En declaraciones a radio Cooperativa, “no es necesario enfrentar una película para darnos cuenta de eso (el aporte). Incluso el propio Presidente Aylwin lo ha dicho: él (Pinochet) más que un Presidente fue un estadista. Fue un hombre que la historia lo colocó y él asumió esa responsabilidad”.

Ayer, la abogada de la Corporación de Promoción y Defensa de los Derechos del Pueblo (Codepu), Alejandra Arriaza, llamó a participar de la “funa” que están convocando diversas organizaciones de derechos humanos en contra del acto de homenaje a Augusto Pinochet.

“Llamamos a funar este acto porque no podemos permitir que se siga exaltando la figura de Pinochet y desvirtuando la historia. Pinochet y sus cómplices fueron asesinos y torturadores de miles de personas y de eso no nos vamos a olvidar”, recalcó.

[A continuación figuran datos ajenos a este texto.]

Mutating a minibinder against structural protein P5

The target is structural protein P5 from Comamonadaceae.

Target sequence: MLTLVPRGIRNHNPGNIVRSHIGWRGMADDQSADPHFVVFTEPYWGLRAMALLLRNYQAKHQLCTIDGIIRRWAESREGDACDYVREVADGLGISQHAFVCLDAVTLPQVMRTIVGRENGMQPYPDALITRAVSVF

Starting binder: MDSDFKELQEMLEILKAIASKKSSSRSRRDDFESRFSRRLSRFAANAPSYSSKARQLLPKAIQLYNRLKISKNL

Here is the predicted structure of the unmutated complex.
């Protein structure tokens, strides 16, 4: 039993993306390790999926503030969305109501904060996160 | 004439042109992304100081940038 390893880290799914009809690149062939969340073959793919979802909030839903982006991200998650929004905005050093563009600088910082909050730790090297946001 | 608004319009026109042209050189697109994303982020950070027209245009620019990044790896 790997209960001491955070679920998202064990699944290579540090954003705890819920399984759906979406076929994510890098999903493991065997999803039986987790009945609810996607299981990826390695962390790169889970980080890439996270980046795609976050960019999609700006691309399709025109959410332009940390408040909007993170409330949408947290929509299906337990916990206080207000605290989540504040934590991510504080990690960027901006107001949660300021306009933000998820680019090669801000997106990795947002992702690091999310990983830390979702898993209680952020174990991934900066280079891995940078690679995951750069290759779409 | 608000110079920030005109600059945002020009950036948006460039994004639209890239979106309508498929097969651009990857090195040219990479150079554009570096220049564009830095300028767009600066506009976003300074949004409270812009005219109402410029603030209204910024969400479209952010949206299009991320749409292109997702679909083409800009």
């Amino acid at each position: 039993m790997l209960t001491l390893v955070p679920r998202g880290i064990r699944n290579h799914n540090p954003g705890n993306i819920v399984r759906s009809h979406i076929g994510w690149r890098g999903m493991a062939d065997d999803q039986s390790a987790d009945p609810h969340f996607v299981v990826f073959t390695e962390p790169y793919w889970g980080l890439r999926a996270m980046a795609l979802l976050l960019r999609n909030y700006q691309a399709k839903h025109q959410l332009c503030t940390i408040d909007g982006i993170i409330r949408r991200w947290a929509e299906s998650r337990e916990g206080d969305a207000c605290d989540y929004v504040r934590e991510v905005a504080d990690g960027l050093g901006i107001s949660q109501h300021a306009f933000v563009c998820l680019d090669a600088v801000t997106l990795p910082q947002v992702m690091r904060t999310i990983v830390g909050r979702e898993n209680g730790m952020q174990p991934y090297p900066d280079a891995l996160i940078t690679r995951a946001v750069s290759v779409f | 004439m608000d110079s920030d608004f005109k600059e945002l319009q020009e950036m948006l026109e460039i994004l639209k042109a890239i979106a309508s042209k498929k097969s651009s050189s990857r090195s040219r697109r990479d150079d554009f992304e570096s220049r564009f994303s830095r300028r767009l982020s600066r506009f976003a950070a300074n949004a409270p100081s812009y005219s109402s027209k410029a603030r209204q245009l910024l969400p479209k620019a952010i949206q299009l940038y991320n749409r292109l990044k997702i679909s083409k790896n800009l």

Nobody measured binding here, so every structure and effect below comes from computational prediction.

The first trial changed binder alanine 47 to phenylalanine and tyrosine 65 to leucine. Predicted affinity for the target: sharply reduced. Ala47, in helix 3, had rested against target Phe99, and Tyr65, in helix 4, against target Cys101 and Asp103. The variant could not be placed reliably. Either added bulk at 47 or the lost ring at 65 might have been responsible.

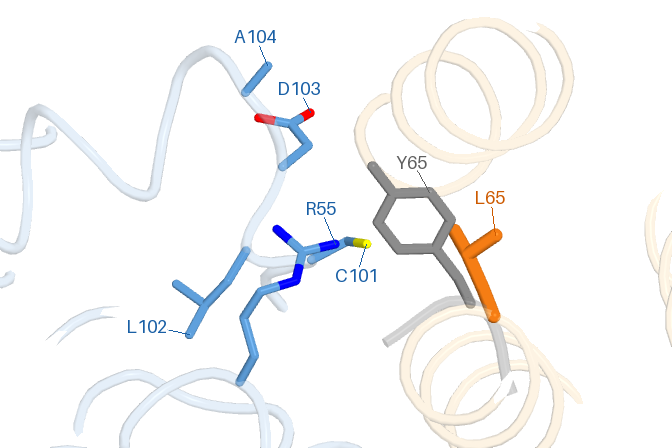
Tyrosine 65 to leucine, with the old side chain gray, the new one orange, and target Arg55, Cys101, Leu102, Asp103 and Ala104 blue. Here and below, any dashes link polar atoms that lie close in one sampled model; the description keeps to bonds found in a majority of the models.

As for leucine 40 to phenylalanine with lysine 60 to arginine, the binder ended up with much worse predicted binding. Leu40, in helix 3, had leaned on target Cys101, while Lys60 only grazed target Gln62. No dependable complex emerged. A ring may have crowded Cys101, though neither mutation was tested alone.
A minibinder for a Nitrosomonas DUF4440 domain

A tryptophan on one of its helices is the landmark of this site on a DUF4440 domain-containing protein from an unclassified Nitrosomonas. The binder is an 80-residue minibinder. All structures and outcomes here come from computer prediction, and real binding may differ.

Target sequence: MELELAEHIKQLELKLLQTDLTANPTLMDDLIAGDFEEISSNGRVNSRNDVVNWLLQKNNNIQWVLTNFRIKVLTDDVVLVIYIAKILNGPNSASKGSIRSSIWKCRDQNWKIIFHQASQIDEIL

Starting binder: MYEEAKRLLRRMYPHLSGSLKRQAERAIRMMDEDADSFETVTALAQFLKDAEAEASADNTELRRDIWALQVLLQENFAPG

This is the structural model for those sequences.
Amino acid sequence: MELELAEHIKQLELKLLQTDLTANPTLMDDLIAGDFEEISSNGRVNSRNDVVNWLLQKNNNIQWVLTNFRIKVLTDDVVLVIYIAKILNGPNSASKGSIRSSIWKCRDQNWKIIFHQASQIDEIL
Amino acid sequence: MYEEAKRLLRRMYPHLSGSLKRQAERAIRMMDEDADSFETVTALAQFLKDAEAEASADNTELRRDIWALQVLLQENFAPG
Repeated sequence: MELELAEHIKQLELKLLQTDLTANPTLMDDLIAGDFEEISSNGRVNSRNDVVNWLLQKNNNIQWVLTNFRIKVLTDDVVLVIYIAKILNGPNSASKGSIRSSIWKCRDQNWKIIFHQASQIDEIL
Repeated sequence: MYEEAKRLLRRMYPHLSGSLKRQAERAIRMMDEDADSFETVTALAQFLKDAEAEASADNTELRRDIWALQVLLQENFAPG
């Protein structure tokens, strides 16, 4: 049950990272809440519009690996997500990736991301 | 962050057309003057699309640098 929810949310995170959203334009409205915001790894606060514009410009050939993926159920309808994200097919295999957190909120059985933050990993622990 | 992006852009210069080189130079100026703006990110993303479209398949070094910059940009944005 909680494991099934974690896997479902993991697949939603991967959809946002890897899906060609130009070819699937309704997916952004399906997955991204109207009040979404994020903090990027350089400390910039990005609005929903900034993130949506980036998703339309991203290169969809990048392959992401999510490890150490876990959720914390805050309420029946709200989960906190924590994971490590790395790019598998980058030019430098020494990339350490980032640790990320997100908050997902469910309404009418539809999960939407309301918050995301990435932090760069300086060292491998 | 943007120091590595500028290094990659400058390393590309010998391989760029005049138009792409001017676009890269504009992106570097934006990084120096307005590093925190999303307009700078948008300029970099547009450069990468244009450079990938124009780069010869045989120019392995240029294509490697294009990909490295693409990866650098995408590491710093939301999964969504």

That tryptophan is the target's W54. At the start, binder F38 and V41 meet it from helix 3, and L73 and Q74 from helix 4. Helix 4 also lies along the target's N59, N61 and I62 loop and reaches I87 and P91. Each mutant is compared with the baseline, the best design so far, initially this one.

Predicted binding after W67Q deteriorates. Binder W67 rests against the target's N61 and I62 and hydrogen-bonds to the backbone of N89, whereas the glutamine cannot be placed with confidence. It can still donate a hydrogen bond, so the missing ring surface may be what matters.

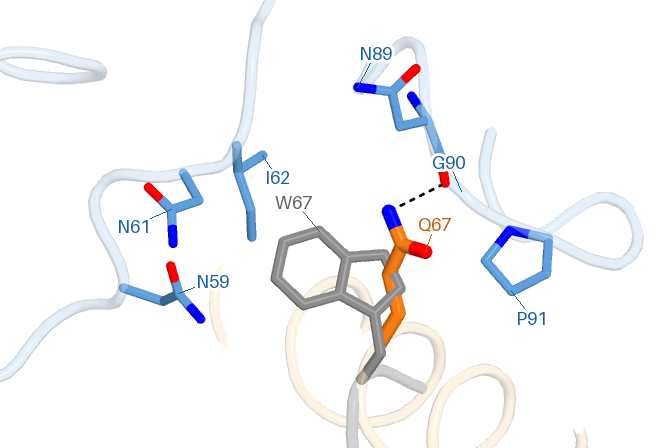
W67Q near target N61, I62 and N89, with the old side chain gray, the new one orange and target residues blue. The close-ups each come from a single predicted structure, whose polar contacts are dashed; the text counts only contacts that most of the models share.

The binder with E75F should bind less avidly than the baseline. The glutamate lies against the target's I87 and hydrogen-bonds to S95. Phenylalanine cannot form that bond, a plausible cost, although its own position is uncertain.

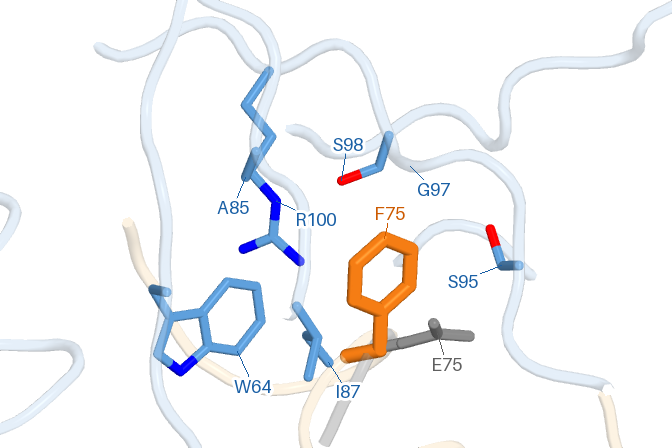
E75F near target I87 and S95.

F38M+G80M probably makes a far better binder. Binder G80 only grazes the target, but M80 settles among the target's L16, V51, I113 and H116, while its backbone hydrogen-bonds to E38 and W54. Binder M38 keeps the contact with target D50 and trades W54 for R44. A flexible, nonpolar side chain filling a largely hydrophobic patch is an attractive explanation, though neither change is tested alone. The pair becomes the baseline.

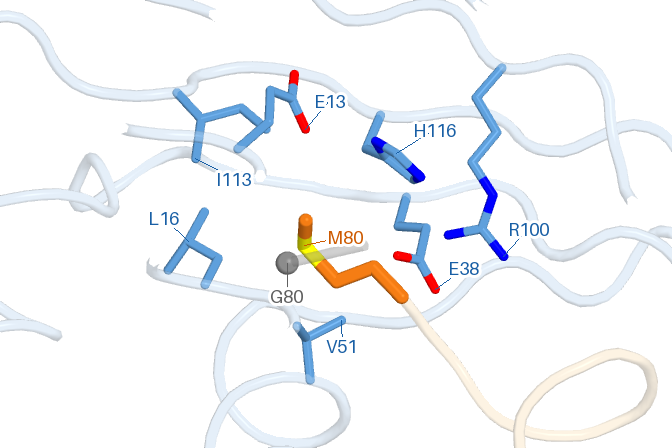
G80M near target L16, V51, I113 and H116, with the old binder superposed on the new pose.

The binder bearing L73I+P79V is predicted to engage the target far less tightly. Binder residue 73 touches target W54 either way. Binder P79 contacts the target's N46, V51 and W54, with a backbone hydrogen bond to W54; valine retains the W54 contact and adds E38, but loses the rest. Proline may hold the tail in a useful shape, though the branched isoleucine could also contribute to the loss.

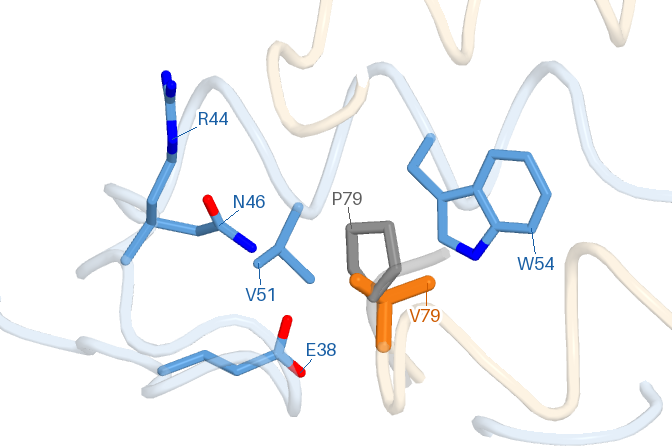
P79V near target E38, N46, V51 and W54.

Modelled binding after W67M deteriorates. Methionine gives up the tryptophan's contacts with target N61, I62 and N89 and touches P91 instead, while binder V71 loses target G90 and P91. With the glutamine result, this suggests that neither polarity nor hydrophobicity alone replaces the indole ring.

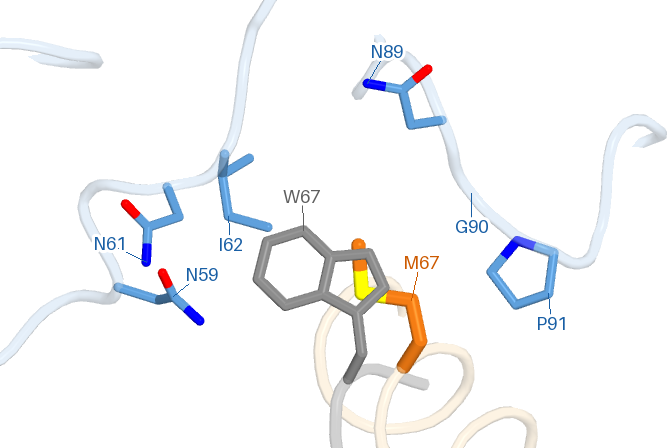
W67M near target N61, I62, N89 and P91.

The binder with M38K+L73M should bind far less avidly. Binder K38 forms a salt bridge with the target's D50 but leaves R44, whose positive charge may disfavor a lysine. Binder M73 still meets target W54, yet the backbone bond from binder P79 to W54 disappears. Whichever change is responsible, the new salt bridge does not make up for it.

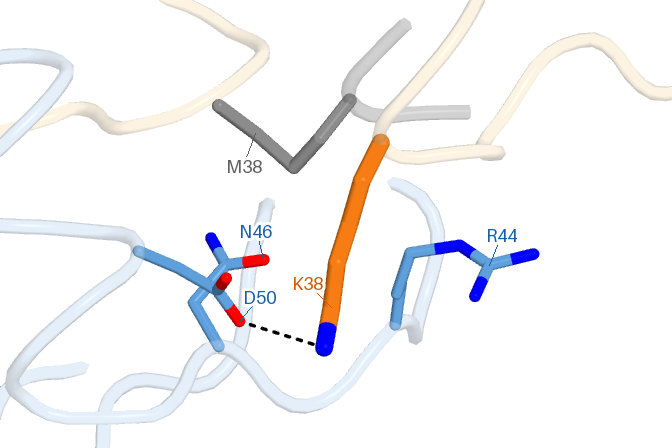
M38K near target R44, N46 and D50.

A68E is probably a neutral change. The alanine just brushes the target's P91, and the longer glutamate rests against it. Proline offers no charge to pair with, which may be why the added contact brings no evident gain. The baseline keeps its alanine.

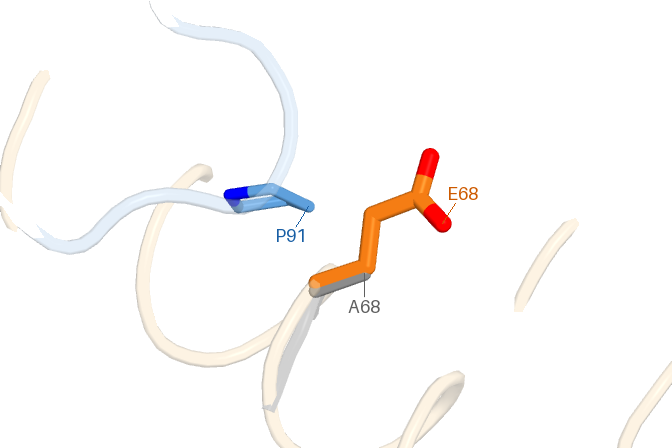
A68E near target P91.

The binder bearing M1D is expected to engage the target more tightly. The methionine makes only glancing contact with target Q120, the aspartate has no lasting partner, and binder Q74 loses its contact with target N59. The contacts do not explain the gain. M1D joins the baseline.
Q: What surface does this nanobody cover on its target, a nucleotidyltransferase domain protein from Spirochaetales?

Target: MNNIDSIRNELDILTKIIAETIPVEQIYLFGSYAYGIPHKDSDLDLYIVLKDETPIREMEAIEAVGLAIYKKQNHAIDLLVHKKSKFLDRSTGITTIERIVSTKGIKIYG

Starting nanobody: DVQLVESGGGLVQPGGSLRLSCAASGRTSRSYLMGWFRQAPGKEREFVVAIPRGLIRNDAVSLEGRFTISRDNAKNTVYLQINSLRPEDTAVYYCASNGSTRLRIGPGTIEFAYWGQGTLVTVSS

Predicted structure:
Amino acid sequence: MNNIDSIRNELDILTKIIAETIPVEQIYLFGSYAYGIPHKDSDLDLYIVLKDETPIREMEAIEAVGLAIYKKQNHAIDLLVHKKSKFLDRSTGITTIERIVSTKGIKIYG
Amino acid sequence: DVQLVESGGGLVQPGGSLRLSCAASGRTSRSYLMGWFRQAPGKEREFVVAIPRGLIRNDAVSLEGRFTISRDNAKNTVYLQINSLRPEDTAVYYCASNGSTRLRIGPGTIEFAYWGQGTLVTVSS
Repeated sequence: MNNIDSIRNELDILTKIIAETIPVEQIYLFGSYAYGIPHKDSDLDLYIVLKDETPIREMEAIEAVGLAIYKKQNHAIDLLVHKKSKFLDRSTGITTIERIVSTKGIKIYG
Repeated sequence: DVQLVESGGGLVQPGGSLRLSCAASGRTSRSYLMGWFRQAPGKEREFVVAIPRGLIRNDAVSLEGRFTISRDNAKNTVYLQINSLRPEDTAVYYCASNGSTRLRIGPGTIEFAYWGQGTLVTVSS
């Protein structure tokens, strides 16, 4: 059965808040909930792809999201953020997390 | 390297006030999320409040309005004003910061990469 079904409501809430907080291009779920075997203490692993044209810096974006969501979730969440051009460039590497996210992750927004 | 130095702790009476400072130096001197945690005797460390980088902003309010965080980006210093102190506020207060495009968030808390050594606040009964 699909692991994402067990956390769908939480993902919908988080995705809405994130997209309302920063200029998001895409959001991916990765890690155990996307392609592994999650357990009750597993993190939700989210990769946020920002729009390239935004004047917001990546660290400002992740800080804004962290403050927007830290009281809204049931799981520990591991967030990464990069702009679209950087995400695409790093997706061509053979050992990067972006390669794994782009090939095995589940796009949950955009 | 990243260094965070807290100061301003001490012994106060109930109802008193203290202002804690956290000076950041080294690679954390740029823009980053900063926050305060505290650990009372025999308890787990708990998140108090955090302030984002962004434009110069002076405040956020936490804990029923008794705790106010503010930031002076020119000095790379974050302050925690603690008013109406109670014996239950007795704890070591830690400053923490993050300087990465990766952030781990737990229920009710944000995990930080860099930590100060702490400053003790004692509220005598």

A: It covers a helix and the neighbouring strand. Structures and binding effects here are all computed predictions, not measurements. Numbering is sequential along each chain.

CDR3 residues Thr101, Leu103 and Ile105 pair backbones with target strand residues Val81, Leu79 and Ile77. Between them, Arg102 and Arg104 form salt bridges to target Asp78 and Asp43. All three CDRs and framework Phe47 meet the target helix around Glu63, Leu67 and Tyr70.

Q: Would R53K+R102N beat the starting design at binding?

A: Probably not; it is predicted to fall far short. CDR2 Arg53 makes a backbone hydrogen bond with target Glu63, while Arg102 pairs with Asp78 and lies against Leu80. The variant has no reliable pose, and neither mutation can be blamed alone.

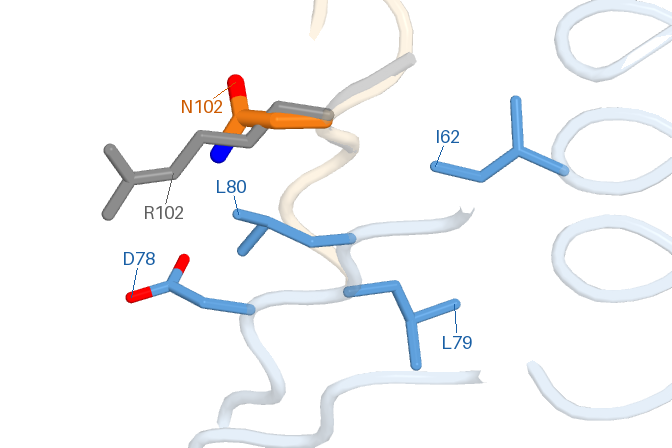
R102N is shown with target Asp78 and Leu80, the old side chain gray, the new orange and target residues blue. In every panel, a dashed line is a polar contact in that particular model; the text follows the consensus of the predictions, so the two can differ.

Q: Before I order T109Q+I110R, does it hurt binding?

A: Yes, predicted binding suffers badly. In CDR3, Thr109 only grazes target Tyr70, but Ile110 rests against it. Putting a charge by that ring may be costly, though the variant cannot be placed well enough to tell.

La profesional denunció la campaña que “está gestando la derecha pinochetista, buscando generar un empate mediático y generar condiciones para la total impunidad de los violadores de derechos humanos. Nosotros no vamos a permitir que esto pase desapercibido porque violentan de esa manera la memoria de nuestro pueblo”.

Por otro lado el Instituto Nacional de Derechos Humanos (INDH) también se manifestó en contra del homenaje demostrando su preocupación “porque sectores en la sociedad chilena directa o indirectamente avalen los crímenes de desaparición forzada, ejecuciones arbitrarias, prisión política y tortura que se cometieron en Chile como parte de una política de represión contra ciudadanos y ciudadanas, debidamente establecidos por los Tribunales de la República y reconocidos por los organismos internacionales de derechos humanos”.

Según la organización “este hecho revela la urgente necesidad de que asumamos como Estado redoblados esfuerzos por facilitar una educación en derechos humanos y promover la memoria histórica sobre nuestro reciente pasado”.

El INDH declaró que Pinochet “representa en Chile y el mundo el quiebre de la democracia y la violación sistemática y generalizada de los derechos humanos de chilenos y chilenas, y manifiesta la necesidad de que los actores institucionales, políticos y la ciudadanía se pronuncien decididamente para desincentivar este tipo de hechos que violentan la dignidad de las víctimas y sus familiares”.